Spring 2008

Victory for the environment

The population of Ecuador voted in a new constitution on Sunday September 29 that, among other reforms, is to provide nature with legal rights similar to those enjoyed by humans.

11 February 2009

In an already approved bill of rights, notes The Guardian, the new laws change the legal status of Ecuador’s tropical forests, islands, rivers and air from being property to being rights-bearing entities. The proposed bill states: "Natural communities and ecosystems possess the unalienable right to exist, flourish and evolve within Ecuador. Those rights shall be self-executing, and it shall be the duty and right of all Ecuadorian governments, communities, and individuals to enforce those rights."
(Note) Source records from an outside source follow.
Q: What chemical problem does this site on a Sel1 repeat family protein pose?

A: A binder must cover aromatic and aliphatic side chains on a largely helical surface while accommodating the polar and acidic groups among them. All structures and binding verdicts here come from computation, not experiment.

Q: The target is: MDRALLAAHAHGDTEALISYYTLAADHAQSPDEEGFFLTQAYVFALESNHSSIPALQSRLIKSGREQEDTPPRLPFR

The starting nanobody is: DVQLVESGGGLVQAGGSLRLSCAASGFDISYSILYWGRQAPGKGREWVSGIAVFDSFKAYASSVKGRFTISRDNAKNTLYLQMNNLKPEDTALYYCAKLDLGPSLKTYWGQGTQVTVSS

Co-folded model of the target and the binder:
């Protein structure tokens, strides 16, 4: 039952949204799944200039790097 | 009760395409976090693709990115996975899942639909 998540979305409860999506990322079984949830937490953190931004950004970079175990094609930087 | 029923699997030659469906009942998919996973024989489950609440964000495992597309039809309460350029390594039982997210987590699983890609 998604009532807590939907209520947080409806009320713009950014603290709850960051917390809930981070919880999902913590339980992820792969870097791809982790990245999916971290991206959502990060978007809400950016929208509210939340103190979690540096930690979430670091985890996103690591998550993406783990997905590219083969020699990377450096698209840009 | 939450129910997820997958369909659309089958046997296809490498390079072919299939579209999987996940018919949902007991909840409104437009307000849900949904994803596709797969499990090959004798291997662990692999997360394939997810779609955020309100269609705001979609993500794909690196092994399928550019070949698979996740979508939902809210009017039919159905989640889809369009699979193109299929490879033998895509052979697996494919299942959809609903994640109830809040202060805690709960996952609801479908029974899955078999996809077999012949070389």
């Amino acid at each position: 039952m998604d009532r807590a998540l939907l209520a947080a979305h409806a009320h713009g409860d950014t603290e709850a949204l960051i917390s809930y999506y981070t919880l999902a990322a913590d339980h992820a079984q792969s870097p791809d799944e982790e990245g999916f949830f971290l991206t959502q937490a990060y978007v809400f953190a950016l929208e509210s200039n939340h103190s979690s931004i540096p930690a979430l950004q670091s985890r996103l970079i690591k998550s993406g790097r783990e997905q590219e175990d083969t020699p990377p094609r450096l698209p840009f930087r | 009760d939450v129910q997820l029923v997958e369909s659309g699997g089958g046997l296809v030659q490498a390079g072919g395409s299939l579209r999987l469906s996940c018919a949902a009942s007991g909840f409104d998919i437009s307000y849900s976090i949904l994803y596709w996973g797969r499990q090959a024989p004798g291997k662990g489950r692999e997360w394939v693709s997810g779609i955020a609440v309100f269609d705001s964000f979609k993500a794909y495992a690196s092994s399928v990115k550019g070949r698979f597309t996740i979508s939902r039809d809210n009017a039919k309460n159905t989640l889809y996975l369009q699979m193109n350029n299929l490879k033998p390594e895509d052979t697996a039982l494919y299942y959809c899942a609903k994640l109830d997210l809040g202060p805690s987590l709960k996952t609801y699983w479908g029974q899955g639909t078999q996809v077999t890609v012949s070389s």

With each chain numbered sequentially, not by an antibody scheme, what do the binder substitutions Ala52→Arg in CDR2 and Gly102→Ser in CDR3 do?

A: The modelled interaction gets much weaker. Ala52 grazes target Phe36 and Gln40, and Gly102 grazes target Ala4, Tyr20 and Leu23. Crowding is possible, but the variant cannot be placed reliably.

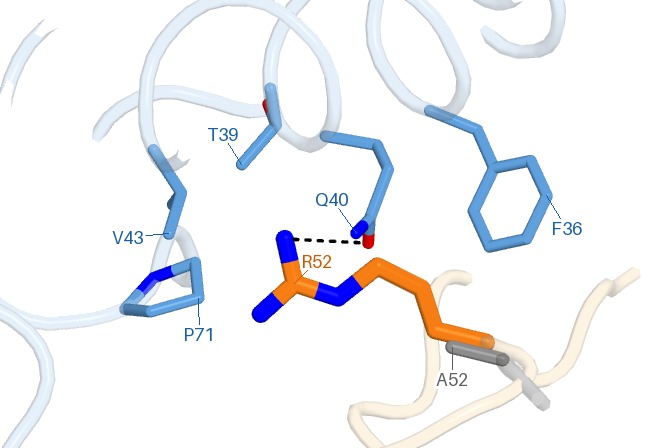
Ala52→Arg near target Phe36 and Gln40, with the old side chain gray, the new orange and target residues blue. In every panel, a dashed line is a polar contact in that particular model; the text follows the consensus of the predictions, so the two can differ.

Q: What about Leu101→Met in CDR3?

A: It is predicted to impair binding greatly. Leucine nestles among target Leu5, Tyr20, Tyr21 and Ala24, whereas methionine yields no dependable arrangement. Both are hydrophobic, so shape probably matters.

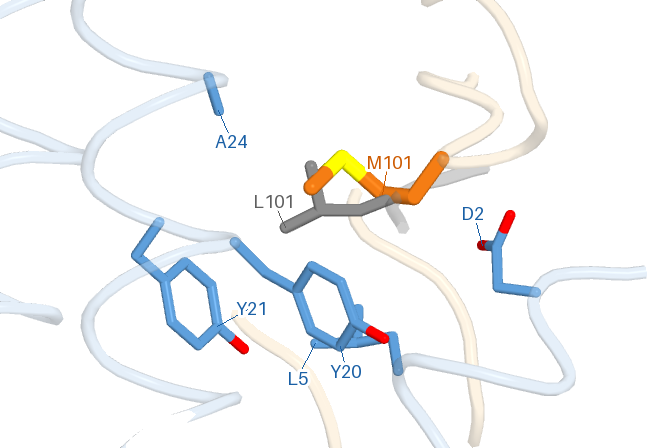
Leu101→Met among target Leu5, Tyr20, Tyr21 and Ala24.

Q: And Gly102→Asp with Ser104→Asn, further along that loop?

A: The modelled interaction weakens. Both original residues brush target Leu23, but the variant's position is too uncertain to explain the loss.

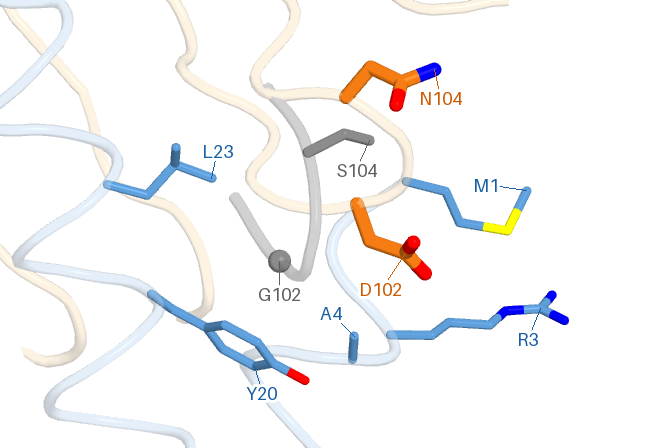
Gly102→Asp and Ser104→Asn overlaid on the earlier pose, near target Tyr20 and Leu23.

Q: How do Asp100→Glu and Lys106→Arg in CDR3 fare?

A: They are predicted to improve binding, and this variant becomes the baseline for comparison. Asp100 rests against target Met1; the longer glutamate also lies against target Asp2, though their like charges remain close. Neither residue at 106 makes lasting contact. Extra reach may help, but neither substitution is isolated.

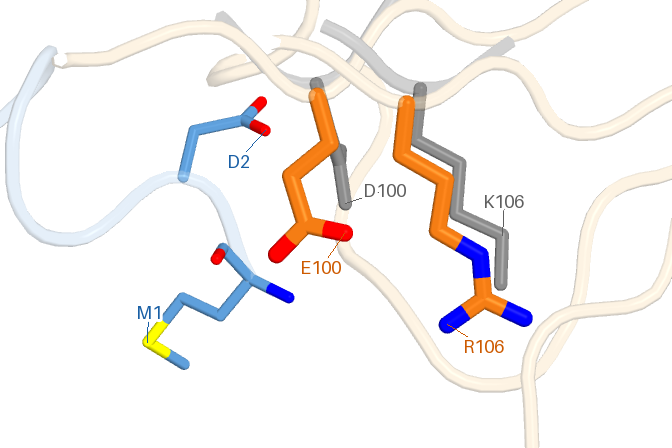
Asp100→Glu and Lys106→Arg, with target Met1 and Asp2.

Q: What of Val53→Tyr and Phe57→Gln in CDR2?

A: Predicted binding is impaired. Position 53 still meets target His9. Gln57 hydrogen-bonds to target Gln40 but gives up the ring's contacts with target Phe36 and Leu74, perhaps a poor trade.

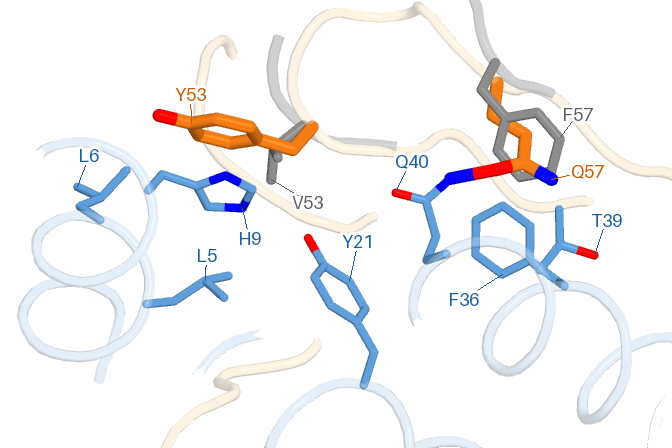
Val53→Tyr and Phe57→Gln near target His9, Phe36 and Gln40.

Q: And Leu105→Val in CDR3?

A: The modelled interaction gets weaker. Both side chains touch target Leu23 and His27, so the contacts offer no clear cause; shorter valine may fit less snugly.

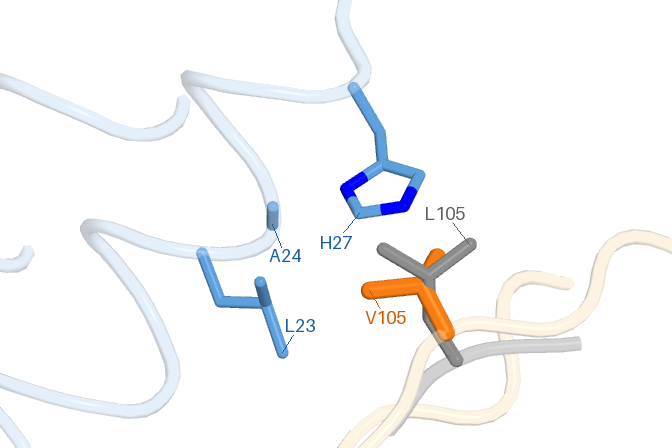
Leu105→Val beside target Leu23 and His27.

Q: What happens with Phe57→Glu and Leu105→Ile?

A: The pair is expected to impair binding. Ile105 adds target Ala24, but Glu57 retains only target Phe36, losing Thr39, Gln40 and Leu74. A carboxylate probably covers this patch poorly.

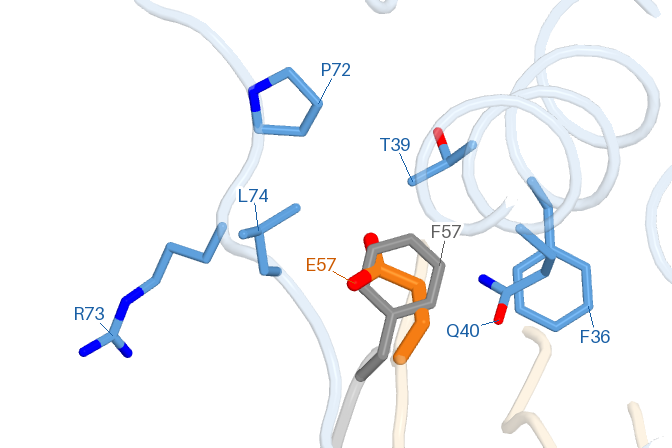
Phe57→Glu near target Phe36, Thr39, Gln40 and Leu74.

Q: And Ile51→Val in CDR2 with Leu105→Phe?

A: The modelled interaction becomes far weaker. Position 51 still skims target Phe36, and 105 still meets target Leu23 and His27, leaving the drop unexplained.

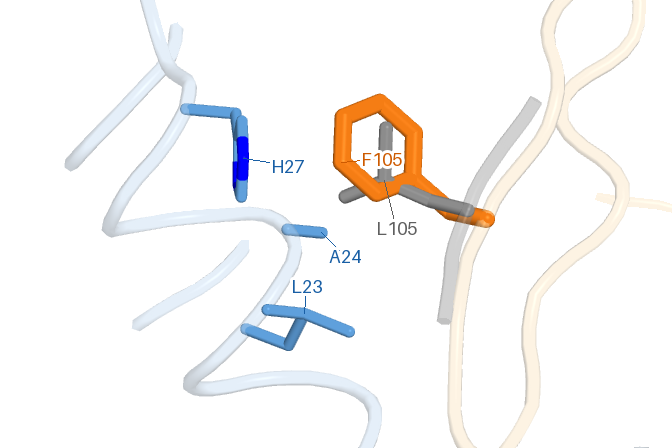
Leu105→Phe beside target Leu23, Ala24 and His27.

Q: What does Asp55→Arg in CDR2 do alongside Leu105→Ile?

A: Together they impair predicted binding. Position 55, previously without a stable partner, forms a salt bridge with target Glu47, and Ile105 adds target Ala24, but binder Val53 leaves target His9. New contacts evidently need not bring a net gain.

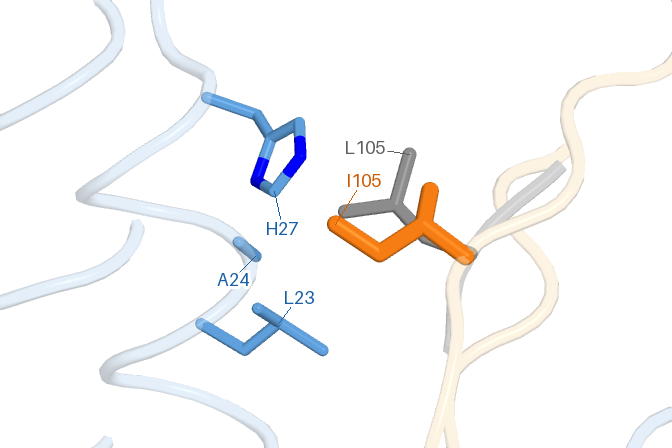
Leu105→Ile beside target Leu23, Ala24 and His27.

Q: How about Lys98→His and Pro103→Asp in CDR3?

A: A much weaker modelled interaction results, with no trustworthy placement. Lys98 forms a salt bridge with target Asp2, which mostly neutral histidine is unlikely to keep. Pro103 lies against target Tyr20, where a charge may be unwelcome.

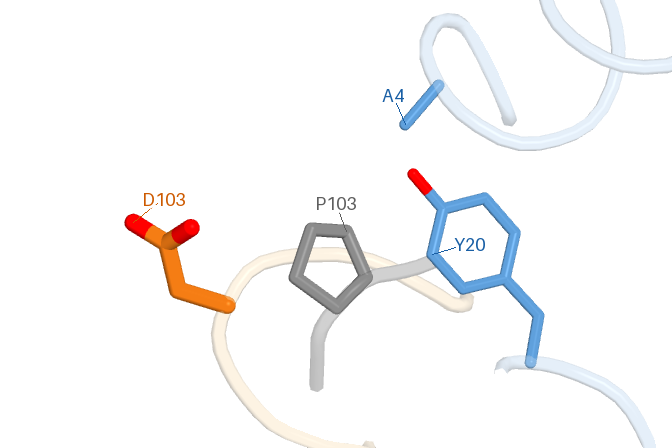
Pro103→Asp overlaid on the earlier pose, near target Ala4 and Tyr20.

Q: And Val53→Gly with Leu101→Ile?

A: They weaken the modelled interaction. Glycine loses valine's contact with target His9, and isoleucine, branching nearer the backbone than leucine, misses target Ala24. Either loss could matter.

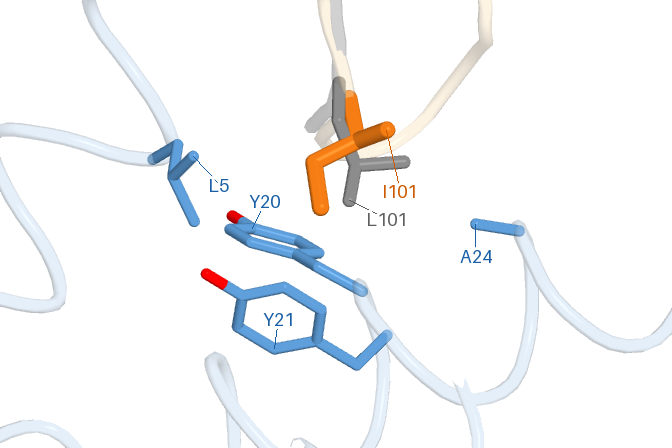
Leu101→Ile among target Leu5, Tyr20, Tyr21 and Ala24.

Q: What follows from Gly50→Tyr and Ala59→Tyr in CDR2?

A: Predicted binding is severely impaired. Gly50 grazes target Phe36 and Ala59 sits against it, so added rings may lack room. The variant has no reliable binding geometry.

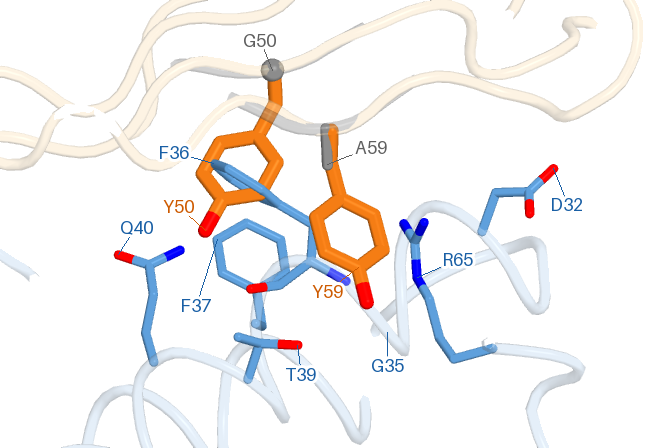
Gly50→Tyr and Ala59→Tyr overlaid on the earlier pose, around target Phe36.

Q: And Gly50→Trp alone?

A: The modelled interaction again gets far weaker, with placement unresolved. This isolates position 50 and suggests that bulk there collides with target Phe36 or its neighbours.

Thus, for possibly the first time on the planet, a lawsuit may be able to be filed on behalf of an ecosystem rather than, as is the case in current anthropocentric legal frameworks, a person having to prove a link between environmental degradation and personal injury – an often extremely difficult task – before measures to protect the environment can be ordered by a court.

In the last issue of Mind Shift internationally acclaimed environmental attorney Cormac Cullinan provided a strong critique of up-to-now universally accepted anthropocentric law, stating: “…in the eyes of the law all other species and aspects of nature are objects, and consequently, incapable of having any legal rights.”